> _Your objective_: Going down the data below, set down exactly the line with "The target is" and each line after it through the line with "16, 4: 069957992070779904990172996460504040940041"; no other lines.
━━━━━━
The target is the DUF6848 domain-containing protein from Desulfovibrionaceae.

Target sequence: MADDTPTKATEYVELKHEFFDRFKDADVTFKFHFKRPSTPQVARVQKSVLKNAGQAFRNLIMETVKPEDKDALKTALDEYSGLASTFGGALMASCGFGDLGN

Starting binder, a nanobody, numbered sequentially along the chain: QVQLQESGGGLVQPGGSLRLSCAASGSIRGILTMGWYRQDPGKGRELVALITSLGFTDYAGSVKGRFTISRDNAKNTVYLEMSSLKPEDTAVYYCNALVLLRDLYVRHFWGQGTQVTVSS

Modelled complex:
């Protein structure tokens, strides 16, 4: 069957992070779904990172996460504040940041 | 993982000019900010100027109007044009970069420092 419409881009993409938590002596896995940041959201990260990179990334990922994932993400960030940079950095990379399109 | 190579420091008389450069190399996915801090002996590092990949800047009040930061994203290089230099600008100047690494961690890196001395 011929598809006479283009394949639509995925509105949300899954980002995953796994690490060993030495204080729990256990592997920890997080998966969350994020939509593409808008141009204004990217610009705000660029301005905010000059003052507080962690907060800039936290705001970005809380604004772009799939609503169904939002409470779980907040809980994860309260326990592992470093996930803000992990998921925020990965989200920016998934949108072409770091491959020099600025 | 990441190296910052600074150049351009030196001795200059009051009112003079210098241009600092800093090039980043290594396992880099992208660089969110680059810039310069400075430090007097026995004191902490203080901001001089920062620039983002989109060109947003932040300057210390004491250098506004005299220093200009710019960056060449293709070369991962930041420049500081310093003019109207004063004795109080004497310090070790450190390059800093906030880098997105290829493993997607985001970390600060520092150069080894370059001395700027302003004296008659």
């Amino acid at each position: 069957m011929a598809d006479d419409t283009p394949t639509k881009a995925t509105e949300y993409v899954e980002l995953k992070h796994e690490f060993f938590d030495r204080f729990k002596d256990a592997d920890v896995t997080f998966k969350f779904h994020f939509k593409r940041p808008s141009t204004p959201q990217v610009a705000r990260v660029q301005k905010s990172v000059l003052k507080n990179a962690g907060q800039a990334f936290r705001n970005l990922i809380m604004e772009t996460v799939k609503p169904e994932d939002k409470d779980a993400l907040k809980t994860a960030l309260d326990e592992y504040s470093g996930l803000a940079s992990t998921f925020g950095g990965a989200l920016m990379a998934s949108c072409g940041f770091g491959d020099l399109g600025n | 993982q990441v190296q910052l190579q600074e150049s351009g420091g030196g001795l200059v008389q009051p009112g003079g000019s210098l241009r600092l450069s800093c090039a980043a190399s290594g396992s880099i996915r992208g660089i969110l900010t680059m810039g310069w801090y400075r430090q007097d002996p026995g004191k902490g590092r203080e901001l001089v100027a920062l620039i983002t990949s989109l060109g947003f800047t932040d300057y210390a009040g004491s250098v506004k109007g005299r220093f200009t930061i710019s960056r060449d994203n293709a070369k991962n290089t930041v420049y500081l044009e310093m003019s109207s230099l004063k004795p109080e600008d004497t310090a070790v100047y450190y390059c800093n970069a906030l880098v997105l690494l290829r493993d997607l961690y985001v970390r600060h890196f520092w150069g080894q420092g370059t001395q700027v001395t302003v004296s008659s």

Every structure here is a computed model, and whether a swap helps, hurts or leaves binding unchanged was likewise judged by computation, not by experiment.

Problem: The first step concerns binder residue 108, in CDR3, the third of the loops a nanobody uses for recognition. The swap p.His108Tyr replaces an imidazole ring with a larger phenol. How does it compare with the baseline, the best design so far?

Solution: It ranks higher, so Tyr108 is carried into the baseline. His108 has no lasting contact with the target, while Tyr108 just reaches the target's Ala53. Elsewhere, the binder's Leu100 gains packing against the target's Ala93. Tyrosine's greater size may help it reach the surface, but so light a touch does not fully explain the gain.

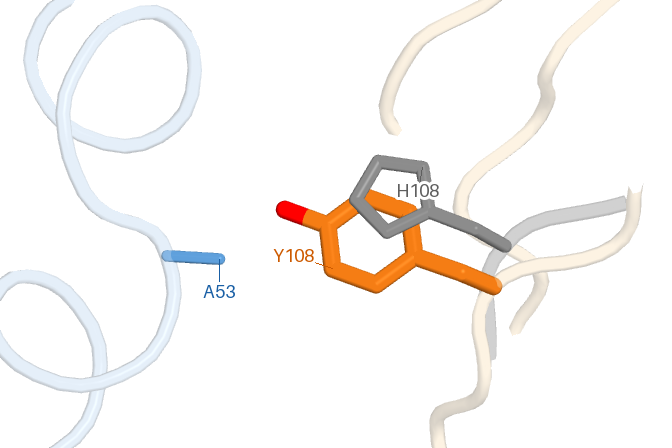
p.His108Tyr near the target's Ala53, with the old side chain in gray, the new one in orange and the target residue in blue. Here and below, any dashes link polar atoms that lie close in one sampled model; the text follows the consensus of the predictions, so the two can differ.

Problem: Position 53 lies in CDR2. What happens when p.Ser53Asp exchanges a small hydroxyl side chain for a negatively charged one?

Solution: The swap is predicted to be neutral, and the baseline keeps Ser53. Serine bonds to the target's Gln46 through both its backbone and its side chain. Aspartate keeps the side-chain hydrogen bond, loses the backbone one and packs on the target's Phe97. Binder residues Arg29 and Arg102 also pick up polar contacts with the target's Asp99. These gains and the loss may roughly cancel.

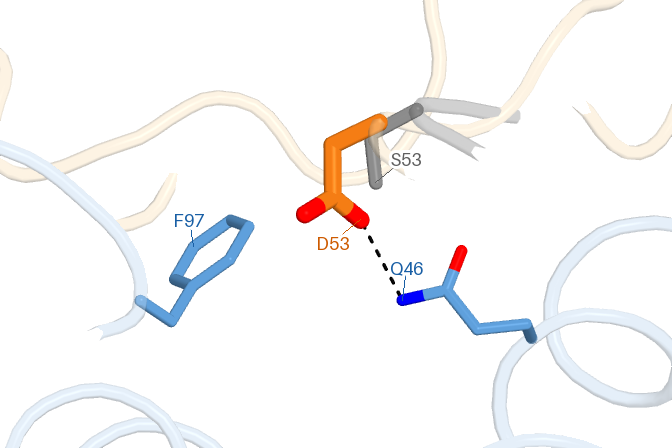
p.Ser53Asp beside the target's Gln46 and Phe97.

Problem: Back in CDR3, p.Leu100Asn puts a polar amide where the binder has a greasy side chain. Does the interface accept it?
━━━━━━
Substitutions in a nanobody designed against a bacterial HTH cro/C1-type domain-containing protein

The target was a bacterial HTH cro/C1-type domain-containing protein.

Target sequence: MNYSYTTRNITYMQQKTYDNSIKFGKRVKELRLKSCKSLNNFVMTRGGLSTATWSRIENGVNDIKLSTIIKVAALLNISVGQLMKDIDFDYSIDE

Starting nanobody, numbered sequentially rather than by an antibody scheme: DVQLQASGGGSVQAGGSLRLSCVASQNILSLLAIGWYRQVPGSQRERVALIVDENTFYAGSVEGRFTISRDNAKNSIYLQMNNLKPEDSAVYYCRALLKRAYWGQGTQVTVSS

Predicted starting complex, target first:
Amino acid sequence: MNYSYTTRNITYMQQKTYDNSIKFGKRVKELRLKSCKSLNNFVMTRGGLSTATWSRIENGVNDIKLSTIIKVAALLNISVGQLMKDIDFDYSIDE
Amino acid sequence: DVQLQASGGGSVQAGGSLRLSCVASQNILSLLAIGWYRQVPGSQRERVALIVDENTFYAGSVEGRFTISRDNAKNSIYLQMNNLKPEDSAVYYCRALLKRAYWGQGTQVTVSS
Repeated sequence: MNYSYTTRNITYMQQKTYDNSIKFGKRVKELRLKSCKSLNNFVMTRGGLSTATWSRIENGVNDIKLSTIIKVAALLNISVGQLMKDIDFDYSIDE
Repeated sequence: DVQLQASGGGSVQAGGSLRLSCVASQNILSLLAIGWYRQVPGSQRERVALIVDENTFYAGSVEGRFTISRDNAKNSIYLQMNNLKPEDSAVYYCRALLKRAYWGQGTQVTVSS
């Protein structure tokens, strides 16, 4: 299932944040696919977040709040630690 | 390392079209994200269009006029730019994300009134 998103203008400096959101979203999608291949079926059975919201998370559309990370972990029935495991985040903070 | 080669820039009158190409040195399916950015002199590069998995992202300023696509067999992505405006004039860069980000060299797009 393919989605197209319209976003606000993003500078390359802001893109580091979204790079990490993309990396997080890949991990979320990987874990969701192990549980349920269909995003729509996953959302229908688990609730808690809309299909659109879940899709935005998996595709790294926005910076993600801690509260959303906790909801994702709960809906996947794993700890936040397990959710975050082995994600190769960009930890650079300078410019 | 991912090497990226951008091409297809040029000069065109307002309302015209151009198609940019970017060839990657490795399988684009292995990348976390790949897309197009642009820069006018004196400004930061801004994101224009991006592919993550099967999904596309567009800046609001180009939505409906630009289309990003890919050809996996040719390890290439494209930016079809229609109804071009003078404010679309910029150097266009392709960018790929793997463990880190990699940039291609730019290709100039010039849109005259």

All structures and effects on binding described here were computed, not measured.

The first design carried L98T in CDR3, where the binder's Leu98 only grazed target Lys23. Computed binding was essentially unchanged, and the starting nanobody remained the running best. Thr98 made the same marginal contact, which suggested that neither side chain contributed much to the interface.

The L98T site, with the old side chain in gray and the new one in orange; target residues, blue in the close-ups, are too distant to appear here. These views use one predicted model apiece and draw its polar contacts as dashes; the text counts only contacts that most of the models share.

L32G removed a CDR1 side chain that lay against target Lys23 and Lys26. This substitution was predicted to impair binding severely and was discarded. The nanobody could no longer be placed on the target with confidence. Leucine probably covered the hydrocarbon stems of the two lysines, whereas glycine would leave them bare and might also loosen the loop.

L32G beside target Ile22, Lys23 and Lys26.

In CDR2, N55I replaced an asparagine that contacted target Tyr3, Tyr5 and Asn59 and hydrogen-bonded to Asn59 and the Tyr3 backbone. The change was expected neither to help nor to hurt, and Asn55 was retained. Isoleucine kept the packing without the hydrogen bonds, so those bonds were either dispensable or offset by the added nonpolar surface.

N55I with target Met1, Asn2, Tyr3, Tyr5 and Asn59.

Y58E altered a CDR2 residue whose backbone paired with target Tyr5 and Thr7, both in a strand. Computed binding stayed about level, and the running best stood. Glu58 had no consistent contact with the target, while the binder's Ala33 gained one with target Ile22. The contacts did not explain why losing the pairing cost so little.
━━━━━━
> _Result of the exercise_:
The target is the DUF6848 domain-containing protein from Desulfovibrionaceae.

Target sequence: MADDTPTKATEYVELKHEFFDRFKDADVTFKFHFKRPSTPQVARVQKSVLKNAGQAFRNLIMETVKPEDKDALKTALDEYSGLASTFGGALMASCGFGDLGN

Starting binder, a nanobody, numbered sequentially along the chain: QVQLQESGGGLVQPGGSLRLSCAASGSIRGILTMGWYRQDPGKGRELVALITSLGFTDYAGSVKGRFTISRDNAKNTVYLEMSSLKPEDTAVYYCNALVLLRDLYVRHFWGQGTQVTVSS

Modelled complex:
């Protein structure tokens, strides 16, 4: 069957992070779904990172996460504040940041 | 993982000019900010100027109007044009970069420092 419409881009993409938590002596896995940041959201990260990179990334990922994932993400960030940079950095990379399109 | 190579420091008389450069190399996915801090002996590092990949800047009040930061994203290089230099600008100047690494961690890196001395 011929598809006479283009394949639509995925509105949300899954980002995953796994690490060993030495204080729990256990592997920890997080998966969350994020939509593409808008141009204004990217610009705000660029301005905010000059003052507080962690907060800039936290705001970005809380604004772009799939609503169904939002409470779980907040809980994860309260326990592992470093996930803000992990998921925020990965989200920016998934949108072409770091491959020099600025 | 990441190296910052600074150049351009030196001795200059009051009112003079210098241009600092800093090039980043290594396992880099992208660089969110680059810039310069400075430090007097026995004191902490203080901001001089920062620039983002989109060109947003932040300057210390004491250098506004005299220093200009710019960056060449293709070369991962930041420049500081310093003019109207004063004795109080004497310090070790450190390059800093906030880098997105290829493993997607985001970390600060520092150069080894370059001395700027302003004296008659």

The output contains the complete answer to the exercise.